Transgalactosylation reaction is the penultimate step in the production of galactooligosaccharides (GOSs) which has prominent applications in the treatment of disorders. In the present study, partially purified ß-galactosidase from Enterobacter aerogenes KCTC2190 was used for the synthesis of prebiotic GOSs. GOSs were produced using lactose as substrate. Structural elucidation of collected fractions of GOSs by liquid chromatography electrospray ionization mass spectrometry exhibited the appearance of major peaks of produced GOSs at m/z 241.20, 481.39, 365.11, 527.17, and 701.51 respectively. GOSs facilitated the growth of potential probiotic strains (Lactobacillus delbrueckii ssp. helveticus, Bifidobacterium bifidum, and Lactiplantibacillus plantarum) and liberated propionate and butyrate as principal short-chain fatty acids which established its prebiotic potency. Synbiotic combinations exhibited good antioxidant activities. Synbiotic combinations also exhibited antimicrobial activities against pathogenic microorganisms namely Staphylococcus aureus and Escherichia coli. Synbiotic combinations of GOSs and the respective probiotic microorganisms were able to decrease viable human bone cancer cells (MG-63).

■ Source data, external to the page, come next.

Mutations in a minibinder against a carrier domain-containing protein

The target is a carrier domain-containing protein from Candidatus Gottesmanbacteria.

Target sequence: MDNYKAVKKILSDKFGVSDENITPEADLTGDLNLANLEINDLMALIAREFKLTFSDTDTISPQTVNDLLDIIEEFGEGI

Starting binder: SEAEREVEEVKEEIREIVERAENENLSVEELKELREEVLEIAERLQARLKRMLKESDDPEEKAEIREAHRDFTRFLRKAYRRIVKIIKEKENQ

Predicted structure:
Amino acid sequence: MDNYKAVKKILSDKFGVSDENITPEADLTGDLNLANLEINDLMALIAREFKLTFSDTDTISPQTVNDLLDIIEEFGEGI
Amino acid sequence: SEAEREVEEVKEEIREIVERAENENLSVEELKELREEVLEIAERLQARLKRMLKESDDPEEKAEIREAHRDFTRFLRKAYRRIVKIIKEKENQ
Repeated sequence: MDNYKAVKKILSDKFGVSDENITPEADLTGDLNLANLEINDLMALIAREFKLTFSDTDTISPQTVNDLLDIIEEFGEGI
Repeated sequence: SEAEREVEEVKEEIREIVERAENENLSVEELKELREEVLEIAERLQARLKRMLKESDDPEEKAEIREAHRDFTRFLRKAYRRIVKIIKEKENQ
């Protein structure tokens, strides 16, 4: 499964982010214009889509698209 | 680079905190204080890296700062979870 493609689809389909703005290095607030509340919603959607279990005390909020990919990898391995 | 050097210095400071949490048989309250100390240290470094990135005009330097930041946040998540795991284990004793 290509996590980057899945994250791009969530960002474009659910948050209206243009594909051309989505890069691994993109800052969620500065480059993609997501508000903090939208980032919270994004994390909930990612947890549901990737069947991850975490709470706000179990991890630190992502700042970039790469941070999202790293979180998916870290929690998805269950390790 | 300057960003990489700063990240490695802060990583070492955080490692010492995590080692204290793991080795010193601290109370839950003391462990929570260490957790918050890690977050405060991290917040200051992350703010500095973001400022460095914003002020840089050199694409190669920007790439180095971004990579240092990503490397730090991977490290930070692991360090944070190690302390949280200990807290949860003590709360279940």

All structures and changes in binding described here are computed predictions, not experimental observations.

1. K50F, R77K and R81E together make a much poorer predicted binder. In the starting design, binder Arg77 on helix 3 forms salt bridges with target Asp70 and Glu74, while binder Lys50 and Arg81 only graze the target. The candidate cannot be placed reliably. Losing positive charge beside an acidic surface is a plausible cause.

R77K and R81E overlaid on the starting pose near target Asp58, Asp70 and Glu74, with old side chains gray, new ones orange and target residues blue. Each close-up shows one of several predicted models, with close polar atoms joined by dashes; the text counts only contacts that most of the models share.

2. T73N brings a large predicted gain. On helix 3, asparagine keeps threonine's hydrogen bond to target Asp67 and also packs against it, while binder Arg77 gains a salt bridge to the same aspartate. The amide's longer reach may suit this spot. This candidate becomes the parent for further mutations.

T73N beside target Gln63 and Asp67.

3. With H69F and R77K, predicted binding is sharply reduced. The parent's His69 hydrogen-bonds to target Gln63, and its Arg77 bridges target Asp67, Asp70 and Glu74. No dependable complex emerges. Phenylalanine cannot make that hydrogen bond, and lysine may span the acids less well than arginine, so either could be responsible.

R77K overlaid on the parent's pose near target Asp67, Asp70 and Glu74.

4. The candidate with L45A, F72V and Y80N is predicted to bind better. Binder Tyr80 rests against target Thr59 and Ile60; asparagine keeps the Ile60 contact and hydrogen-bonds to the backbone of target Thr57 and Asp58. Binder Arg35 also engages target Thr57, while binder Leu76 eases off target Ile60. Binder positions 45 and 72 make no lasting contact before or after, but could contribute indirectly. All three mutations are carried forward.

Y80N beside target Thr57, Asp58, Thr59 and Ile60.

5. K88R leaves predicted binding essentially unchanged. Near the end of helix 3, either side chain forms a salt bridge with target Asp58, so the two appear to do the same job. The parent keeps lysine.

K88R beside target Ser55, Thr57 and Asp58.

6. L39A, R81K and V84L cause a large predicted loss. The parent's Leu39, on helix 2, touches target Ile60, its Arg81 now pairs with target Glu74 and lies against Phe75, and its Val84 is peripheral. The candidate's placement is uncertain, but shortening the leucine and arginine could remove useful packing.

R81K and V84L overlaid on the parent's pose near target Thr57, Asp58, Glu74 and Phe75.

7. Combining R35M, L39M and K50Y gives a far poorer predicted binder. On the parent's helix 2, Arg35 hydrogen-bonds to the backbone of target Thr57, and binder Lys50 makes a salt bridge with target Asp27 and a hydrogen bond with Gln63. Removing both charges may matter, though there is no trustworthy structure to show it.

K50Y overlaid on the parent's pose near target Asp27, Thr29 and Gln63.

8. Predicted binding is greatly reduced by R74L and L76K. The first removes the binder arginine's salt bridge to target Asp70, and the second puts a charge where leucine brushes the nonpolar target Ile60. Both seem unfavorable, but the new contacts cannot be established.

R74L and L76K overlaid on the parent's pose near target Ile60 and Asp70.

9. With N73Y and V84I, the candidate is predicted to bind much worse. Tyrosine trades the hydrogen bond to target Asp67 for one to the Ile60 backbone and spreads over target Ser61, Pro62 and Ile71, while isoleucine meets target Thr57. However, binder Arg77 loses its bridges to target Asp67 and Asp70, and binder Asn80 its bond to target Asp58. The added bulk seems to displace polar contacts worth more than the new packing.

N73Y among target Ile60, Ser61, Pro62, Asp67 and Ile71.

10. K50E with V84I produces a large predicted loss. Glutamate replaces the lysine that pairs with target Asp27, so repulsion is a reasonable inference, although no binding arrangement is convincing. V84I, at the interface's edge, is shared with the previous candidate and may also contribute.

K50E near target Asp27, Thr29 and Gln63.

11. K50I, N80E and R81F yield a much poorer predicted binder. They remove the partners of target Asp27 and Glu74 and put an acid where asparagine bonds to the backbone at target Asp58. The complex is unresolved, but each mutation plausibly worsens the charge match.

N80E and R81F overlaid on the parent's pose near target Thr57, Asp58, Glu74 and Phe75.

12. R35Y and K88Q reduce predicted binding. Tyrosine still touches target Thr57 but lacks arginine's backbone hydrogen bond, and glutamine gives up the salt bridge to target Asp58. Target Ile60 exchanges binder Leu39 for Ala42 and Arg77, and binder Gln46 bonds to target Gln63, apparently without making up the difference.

Diverse Galactooligosaccharides Differentially Reduce LPS-Induced Inflammation in Macrophages.

The effects of natural and synthetic galactooligosaccharides (GOS) on inflammation were explored by investigating the structure-activity relationship between the degree of GOS polymerization and in vitro anti-inflammatory activity, together with the potential underlying mechanism of their anti-inflammatory effects. The results demonstrated that GOS had strong anti-inflammatory effects in lipopolysaccharide (LPS)-induced RAW264.7 macrophages, including the inhibition of nitric oxide production and the reduced expression of pro-inflammatory mediators (interleukin-1ß, interleukin-6, and tumor necrosis factor α), induced nitric oxide synthase (iNOS), cyclooxygenase 2 (COX-2), and proteins related to the Toll-like receptor 4 (TLR4)/nuclear factor (NF)-κB signaling pathway. GOS4, which has the highest degree of polymerization, exerted the strongest anti-inflammatory activity among the GOS examined. More importantly, our findings confirmed the anti-inflammatory effects of GOS on RAW264.7 macrophages via the TLR4/NF-κB pathway. Our experimental results could provide further support for the exploration of GOS in human nutrition and health.

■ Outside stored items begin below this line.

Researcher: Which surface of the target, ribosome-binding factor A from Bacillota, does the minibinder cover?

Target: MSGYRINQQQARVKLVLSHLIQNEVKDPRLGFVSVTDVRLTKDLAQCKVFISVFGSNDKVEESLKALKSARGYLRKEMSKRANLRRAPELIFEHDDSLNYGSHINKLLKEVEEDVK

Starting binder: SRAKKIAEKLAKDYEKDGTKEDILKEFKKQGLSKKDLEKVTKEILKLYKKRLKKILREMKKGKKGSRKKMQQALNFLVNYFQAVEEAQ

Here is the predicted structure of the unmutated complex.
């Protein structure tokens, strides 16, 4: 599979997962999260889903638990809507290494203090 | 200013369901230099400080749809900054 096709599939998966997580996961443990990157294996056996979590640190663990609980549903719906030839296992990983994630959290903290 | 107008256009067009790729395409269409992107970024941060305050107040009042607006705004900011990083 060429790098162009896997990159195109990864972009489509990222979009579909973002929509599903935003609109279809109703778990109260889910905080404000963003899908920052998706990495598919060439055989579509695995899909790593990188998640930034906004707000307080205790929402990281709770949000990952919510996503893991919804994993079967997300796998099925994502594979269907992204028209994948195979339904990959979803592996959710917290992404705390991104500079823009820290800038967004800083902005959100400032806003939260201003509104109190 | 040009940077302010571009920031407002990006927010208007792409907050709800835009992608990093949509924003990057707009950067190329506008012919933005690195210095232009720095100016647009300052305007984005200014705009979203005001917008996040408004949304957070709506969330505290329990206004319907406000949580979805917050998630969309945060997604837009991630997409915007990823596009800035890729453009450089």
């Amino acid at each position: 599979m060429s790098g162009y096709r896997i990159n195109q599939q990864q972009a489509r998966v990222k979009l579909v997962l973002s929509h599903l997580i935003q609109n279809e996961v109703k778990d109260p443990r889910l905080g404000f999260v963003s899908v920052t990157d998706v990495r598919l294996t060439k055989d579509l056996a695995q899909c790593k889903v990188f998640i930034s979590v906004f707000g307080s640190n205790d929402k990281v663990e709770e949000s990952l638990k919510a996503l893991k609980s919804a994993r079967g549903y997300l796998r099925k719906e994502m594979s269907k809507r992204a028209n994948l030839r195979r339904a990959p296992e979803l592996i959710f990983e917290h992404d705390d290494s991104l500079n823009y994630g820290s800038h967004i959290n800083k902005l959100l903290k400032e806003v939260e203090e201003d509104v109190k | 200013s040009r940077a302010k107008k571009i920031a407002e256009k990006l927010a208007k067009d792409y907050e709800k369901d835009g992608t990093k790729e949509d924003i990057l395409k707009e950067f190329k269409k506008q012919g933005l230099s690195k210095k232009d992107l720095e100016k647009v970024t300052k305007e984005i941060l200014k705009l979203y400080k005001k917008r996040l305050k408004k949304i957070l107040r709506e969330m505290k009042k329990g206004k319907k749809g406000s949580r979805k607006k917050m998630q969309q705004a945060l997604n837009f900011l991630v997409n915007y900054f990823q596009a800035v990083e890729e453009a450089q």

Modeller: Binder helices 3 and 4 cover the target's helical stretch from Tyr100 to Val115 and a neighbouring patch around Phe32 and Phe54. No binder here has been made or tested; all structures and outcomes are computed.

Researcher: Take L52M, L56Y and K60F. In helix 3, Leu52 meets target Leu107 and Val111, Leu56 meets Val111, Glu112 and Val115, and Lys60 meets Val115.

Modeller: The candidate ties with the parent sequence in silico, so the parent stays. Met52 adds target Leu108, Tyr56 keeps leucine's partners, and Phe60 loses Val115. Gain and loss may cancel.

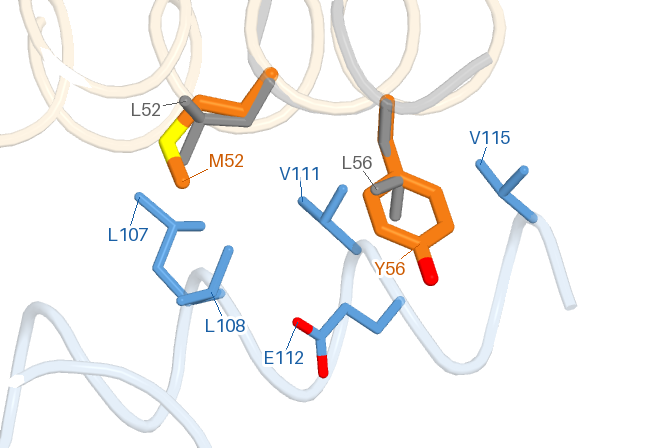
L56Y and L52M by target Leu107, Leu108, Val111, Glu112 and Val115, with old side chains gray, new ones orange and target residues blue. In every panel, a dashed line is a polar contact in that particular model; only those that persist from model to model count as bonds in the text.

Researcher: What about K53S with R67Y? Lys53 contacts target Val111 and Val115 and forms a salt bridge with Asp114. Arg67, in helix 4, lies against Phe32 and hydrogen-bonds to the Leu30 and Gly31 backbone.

Differential responses on gut microbiota and microbial metabolome of 2'-fucosyllactose and galactooligosaccharide against DSS-induced colitis.

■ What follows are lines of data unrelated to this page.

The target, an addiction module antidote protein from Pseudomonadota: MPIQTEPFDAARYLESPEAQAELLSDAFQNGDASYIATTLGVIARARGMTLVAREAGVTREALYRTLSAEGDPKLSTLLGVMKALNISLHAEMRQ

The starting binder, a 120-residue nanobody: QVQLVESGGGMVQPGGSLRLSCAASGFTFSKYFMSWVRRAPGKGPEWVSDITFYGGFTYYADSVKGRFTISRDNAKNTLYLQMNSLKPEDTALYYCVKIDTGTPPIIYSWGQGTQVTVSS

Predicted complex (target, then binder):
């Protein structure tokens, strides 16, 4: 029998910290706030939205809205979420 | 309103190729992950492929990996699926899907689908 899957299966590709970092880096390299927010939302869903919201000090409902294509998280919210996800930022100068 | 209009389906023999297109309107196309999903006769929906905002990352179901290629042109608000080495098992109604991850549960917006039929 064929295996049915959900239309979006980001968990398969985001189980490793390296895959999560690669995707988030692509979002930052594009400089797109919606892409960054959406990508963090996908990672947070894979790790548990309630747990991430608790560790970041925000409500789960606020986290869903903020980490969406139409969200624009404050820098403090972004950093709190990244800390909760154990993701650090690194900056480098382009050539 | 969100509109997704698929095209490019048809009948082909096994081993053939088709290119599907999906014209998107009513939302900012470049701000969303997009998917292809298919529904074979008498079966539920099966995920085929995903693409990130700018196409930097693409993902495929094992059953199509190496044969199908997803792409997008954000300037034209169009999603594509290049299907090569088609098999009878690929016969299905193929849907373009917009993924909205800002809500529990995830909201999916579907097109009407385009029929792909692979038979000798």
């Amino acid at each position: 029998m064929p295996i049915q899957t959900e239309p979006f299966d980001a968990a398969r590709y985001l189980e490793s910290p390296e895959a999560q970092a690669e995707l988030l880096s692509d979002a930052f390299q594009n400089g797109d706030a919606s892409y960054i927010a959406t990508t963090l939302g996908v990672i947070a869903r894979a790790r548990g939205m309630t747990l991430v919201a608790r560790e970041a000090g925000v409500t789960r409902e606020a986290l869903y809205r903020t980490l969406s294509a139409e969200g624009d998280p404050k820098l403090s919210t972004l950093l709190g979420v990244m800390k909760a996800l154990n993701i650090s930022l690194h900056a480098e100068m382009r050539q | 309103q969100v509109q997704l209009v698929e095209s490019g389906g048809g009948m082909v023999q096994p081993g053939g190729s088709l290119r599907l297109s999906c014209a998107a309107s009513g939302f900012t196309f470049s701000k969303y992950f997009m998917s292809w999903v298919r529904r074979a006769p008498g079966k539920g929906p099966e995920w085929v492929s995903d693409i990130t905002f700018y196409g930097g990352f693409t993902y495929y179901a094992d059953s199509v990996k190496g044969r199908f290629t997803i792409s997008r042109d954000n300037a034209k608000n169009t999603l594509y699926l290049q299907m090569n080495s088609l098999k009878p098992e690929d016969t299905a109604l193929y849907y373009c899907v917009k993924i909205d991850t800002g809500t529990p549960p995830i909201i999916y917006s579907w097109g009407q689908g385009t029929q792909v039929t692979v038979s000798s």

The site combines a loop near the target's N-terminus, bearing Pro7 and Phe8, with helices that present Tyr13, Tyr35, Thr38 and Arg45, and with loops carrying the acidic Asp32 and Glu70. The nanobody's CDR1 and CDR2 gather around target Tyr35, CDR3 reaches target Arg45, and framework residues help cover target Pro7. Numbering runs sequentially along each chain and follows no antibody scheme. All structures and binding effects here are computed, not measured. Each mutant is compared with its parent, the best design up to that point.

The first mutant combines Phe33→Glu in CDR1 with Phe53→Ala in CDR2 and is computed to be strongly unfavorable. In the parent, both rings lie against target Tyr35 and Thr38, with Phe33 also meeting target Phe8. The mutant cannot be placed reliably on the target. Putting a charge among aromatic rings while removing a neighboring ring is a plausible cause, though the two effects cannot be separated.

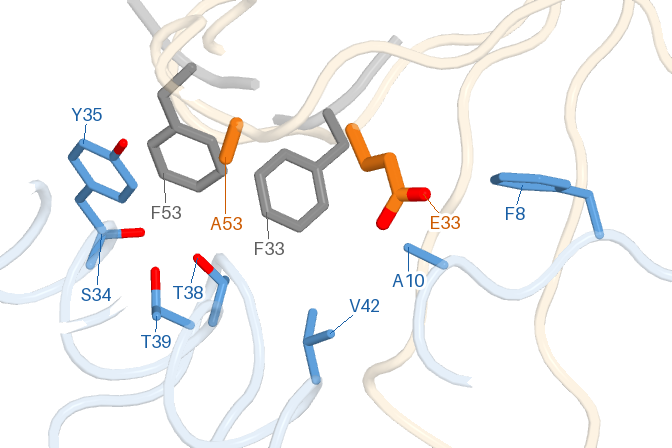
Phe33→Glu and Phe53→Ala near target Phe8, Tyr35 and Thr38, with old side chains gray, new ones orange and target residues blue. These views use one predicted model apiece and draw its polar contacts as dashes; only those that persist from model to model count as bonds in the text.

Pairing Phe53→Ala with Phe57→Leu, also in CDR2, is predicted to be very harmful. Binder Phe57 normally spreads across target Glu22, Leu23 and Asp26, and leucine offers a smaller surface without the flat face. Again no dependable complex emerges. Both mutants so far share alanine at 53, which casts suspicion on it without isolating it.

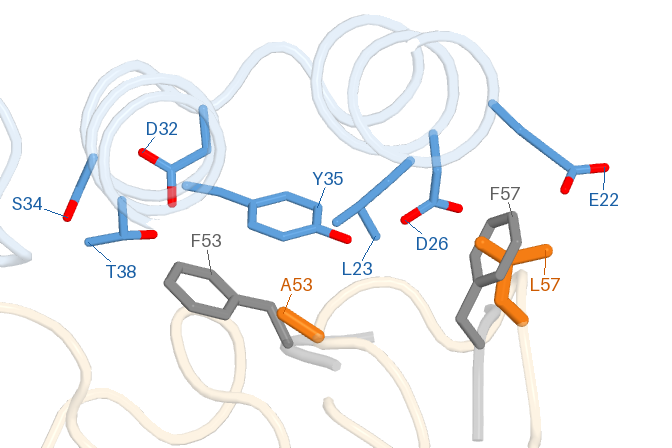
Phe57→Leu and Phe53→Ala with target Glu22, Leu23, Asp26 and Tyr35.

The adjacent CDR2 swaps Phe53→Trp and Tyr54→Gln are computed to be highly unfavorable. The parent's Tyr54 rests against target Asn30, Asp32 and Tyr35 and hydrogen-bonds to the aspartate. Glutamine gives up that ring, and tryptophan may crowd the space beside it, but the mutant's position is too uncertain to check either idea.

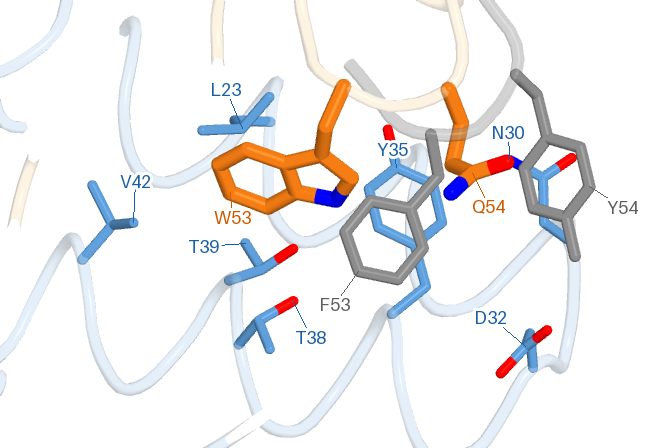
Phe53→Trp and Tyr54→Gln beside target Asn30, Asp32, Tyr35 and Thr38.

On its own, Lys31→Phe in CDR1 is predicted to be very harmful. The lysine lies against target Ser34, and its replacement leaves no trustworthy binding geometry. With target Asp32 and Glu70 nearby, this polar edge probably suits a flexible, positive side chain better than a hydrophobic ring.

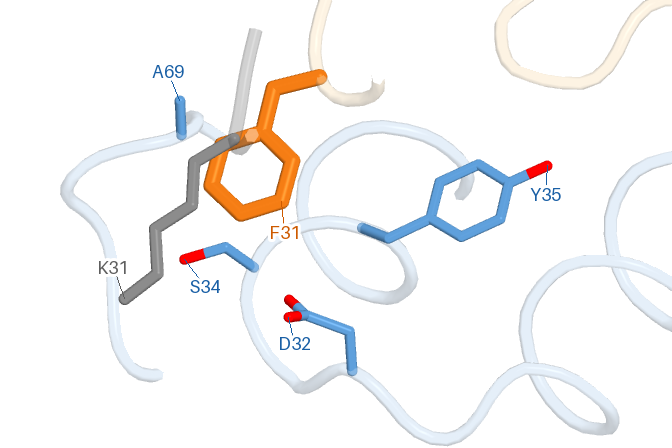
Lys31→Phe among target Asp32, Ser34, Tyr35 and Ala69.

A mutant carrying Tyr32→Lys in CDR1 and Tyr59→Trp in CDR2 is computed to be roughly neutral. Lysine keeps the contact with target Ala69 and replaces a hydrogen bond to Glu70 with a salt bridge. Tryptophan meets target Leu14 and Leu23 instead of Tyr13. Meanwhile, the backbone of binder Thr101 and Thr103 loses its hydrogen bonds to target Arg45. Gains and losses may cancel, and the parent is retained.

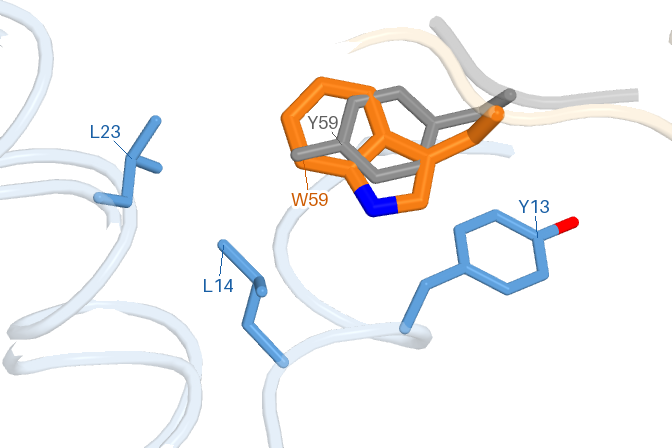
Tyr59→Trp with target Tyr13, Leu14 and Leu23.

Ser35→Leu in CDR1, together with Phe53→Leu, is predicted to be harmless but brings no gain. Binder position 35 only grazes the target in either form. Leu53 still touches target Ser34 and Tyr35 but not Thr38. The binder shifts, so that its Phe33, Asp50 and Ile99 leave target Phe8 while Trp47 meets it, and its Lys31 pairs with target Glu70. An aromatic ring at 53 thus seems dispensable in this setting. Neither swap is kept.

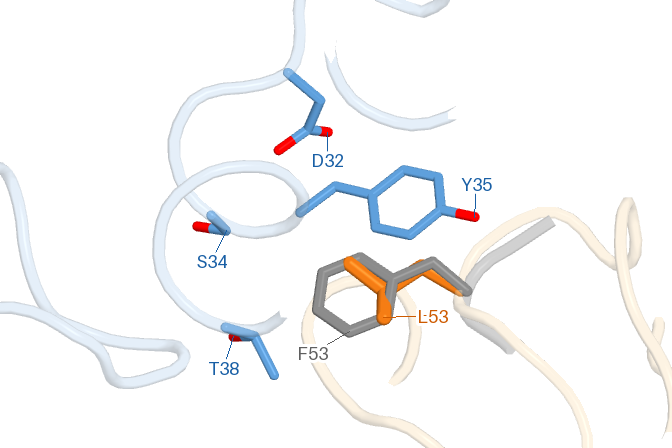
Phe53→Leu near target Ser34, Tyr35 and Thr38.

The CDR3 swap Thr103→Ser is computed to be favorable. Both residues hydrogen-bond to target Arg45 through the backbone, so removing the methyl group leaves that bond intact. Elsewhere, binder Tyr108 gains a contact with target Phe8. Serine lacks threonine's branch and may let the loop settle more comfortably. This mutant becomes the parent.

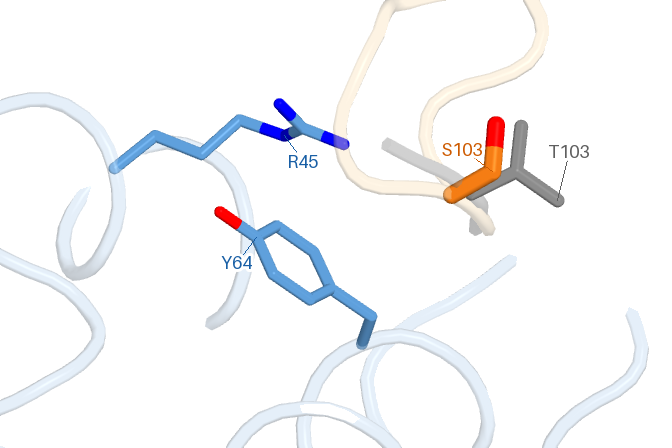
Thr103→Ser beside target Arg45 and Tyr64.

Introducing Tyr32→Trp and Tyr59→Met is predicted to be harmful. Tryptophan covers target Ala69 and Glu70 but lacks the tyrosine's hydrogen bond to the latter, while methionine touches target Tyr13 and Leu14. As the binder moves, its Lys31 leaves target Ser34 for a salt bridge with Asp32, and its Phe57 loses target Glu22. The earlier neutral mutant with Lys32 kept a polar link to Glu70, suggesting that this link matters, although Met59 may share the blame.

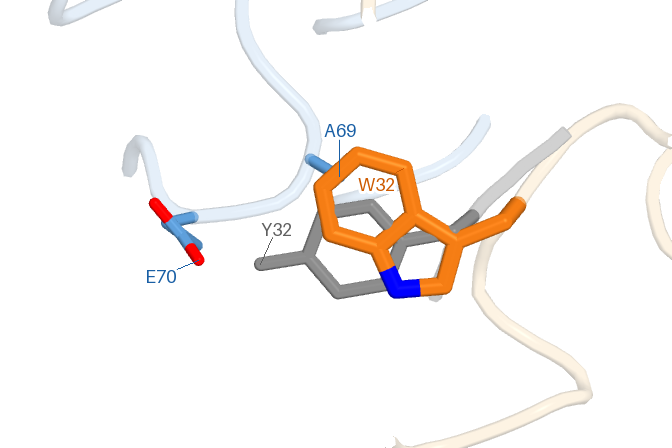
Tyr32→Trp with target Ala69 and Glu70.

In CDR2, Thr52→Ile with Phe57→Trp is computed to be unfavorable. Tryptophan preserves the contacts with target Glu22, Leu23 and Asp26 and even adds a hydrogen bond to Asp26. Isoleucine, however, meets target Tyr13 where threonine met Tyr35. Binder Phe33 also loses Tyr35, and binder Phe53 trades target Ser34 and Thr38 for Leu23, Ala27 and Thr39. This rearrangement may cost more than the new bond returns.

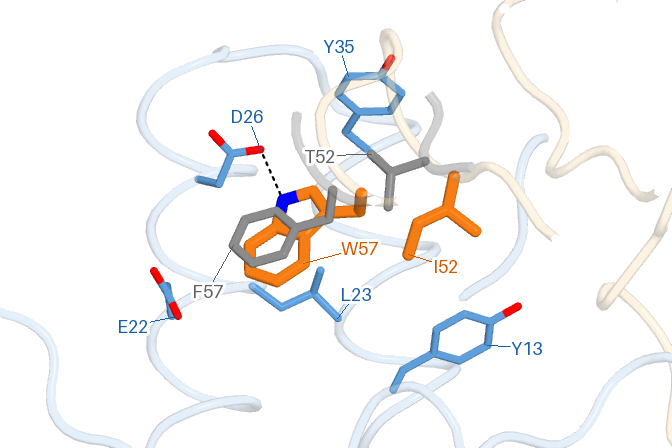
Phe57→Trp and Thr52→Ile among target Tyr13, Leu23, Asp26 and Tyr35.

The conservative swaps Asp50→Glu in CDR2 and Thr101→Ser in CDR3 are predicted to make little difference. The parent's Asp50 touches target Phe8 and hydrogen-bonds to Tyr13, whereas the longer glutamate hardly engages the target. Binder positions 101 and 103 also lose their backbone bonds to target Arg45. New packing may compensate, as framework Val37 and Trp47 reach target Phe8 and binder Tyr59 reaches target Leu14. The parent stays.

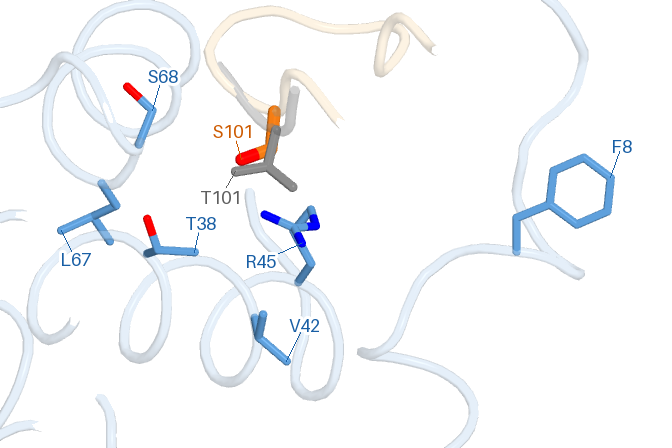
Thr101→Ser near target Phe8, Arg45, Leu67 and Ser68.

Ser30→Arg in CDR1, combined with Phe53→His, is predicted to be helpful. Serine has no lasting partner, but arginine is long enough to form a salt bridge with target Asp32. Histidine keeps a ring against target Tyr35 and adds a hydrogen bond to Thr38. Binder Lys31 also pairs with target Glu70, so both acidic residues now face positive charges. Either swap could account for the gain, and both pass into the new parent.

Prebiotics are effective in modulating gut microbiota and may further benefit colitis remission. 2'-fucosyllactose (2'FL) and galactooligosaccharide (GOS) are the main prebiotics in human and animal milk, respectively. This study aimed to investigate the colitis-preventing effects of 2'FL and GOS, and explore the underlying mechanisms involving the gut microbiota. The chronic colitis was induced by 1.5 % dextran sulfate sodium (DSS) for 4 consecutive cycles and manifested as aggravation of colitis symptoms, gut barrier disruption, and colonic inflammation. We found that 2'FL was more effective than GOS against colitis at the same dosage (500 mg/kg bw). 2'FL and GOS have a differential response on gut microbiota, reflecting the inhibition of Romboutsia and the enrichment of Akkermansia, Bifidobacterium, Faecalibaculum, and unclassified_f_Lachnosipiaceae. In addition, the differential response on microbial metabolome was reflected in the elevation of secondary bile acids, which activated Takeda G protein-coupled receptor 5 (TGR5) and further suppressed the nuclear factor-κB (NF-κB) pathway. Furthermore, fecal bacterial transplantation confirmed the critical role of gut microbiota in the prevention of colitis by 2'FL and GOS. Overall, microbiota and microbial metabolites are essential parts of 2'FL and GOS against colitis, and their differential responses may account for different effects in alleviating colitis.